Only four of the 13 FBS teams that call Texas home remain undefeated after Week 2. Those squads combined to go 6-7 over the weekend with Baylor, Texas Tech, SMU, UTSA, and Sam Houston picking up their first losses of the season. The bright spots were Texas knocking out Michigan in the Big House and Texas State rolling past rival UTSA at home. Those two programs look like our only shot at conference titles in 2024.
The Week 3 slate looks light, at least on paper. Often, those weekends wind up providing the best theatre. Twelve of the 13 teams are in action with SMU receiving an early idle Saturday after starting the season in Week 0 at Nevada. With only two data points so far this season, Week 3 serves as an opportunity to see what these teams are in 2024.
1. Can the Aggies break a road losing streak that dates to 2021?
Texas A&M hasn’t won a road game since Oct. 16, 2021, when the Aggies beat Mizzou, 35-14. They carry a 10-game road losing streak into the Florida game on Saturday. Even if you add neutral site games, the program is 4-12 away from Kyle Field since the start of the 2021 season. Mike Elko departed the staff after the 2020 season. Coincidence? The 12th Man hopes not.
A 1-2 start with losses to a Notre Dame team that was beaten by Northern Illinois a week later and a Florida program with a head coach that’s seemingly Gator Bait won’t keep the Aggie Spirit high. The Texas A&M roster is solid, and it might be better in 2024 than it will be in 2025 depending on how the Aggies do in the portal next offseason, so beating Florida feels important for morale in the locker room and in the fan base.
2. Is TCU a Big 12 contender or pretender?
The Horned Frogs reached the Big 12 championship game in Year 1 of the Sonny Dykes tenure. They missed a bowl in Year 2, as the team failed to replace the leadership lost in Max Duggan, Steve Avila, and others. That forced changes, most notably replacing defensive coordinator Joe Gillespie with Andy Avalos. TCU also didn’t go big fish shopping at quarterback in the portal despite the relative inexperience of Josh Hoover, who the staff clearly loves.
The Week 3 home game against a bulldozer of a UCF squad will provide some truth serum to the Frogs’ 2024 aspirations. The 2022 squad won close games and didn’t get bullied by run-first teams such as UCF. The 2023 squad did. With trips to Kansas and Utah still on the schedule alongside home games against Oklahoma State and Arizona, the loser of the TCU-UCF matchup feels relegated to Tier 2 or 3.
3. Who is best team in Houston?
The Rice Owls scored its first win over intracity rival Houston Cougars since 2010 in the 43-41 double-overtime victory last season. The defeat felt like the beginning of the end for Dana Holgorsen’s tenure as Houston’s head coach. The rivalry was put on pause after the 2025 season with both schools agreeing to cancel 2025 and 2026, becoming another regional rivalry gutted.

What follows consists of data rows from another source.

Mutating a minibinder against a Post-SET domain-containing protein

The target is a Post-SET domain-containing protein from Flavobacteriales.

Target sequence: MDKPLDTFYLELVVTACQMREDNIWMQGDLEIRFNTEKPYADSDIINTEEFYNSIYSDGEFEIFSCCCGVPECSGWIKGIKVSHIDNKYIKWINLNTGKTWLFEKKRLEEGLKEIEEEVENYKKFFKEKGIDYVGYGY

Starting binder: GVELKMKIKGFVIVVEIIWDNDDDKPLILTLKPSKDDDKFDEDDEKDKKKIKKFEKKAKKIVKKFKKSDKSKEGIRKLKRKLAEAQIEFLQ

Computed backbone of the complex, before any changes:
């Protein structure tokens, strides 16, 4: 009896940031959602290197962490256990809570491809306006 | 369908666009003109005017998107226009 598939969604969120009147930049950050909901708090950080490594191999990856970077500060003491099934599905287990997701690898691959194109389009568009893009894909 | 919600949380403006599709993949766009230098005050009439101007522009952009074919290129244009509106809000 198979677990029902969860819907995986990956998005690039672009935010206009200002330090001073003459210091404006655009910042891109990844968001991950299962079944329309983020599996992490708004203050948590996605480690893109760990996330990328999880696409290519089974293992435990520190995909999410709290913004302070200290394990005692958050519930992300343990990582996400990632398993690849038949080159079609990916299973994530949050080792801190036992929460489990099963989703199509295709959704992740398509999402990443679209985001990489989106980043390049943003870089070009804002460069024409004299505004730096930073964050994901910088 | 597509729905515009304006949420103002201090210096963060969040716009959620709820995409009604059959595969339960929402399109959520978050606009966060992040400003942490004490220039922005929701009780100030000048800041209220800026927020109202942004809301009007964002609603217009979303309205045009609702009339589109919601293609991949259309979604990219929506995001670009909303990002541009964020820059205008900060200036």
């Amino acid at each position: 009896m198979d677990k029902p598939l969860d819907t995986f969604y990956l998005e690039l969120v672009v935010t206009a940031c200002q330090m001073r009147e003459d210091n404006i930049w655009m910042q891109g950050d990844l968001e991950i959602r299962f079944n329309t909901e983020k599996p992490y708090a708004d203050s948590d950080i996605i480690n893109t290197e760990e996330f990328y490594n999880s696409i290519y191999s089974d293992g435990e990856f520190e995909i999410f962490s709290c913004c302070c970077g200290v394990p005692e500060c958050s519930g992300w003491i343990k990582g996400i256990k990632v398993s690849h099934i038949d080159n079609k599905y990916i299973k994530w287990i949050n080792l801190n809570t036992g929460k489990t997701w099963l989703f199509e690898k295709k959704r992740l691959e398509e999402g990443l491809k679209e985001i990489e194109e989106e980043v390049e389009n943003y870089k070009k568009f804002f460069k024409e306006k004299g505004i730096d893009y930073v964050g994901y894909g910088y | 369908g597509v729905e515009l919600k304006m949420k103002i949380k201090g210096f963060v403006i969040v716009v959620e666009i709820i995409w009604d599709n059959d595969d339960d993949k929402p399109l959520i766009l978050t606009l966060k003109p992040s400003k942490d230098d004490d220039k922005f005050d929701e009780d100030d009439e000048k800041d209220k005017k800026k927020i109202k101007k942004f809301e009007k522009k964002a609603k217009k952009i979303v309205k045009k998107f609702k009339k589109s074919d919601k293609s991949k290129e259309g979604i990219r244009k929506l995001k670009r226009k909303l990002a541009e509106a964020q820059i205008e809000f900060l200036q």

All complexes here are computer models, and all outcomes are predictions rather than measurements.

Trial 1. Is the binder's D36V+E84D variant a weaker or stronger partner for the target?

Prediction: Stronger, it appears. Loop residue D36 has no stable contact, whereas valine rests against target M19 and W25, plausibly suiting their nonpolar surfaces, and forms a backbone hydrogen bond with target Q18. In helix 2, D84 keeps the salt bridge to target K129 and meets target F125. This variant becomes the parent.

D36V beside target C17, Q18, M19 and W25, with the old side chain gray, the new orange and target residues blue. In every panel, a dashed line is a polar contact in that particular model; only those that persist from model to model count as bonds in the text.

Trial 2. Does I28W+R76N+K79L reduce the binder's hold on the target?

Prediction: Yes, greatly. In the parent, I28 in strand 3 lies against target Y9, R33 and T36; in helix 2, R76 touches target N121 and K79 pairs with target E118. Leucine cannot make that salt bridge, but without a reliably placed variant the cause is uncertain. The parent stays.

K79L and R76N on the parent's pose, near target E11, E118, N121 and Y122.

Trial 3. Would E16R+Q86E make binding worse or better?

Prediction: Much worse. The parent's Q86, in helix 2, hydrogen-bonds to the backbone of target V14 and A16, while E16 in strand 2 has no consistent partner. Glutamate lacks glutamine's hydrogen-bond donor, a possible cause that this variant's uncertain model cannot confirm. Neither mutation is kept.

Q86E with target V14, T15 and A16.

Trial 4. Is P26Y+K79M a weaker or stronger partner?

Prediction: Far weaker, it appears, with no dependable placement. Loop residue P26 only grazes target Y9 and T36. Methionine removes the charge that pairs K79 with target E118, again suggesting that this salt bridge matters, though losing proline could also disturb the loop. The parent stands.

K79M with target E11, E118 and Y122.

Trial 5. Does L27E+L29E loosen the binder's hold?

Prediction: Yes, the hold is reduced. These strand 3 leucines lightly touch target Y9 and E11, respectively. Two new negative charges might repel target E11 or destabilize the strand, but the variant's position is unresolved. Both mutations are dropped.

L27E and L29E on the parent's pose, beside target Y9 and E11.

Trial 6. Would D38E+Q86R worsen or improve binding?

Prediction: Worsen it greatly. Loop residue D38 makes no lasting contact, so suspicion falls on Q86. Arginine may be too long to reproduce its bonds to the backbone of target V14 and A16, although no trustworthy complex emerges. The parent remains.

A lot of the Rice team that knocked off Houston last year returned for the Owls in 2024, though a Week 1 loss to Sam Houston at home was a sobering start to the season. Houston enters the game at 0-2 with losses to UNLV and Oklahoma, but the Cougars did hang with the Sooners and enter as four-point favorites.
4. Where does North Texas rank in the G5 race?
Much of the G5 talk in the Lone Star State has centered on UTSA, and more recently Texas State, as the College Football Playoff expands to 12 teams and guarantees at least one G5 squad a spot in the dance. The Mean Green aren’t on that level yet, but a win over a struggling Texas Tech squad could vault them into contender status over the next few seasons. It would serve as proof of concept for Eric Morris and undoubtedly help in recruiting at the high school ranks and the transfer portal. The jump from middle of the pack to top dog in the AAC isn’t a huge leap. Big wins in non-conference games will turn momentum, build excitement in the fan base, and change perceptions.
5. Can Texas avoid playing with its food in home game against reeling UTSA?
The Longhorns are arguably the best team in the country through two weeks of the college football season. They drubbed Colorado State, 52-0, at home in the opener and then went into Michigan Stadium and ended a 22-game home winning streak while handing the Wolverines their first loss since the 2022 Fiesta Bowl. Texas is a 35-point favorite heading into the game against a UTSA squad that lost by 39 last week to Texas State.
The outcome isn’t in doubt here. Texas will win the game. But with an unprecedently long season likely ahead for the Longhorns, quickly dispatching teams such as UTSA, Louisiana-Monroe, and Mississippi State over the next three games will allow them to simultaneously build depth and rest starters for the long haul.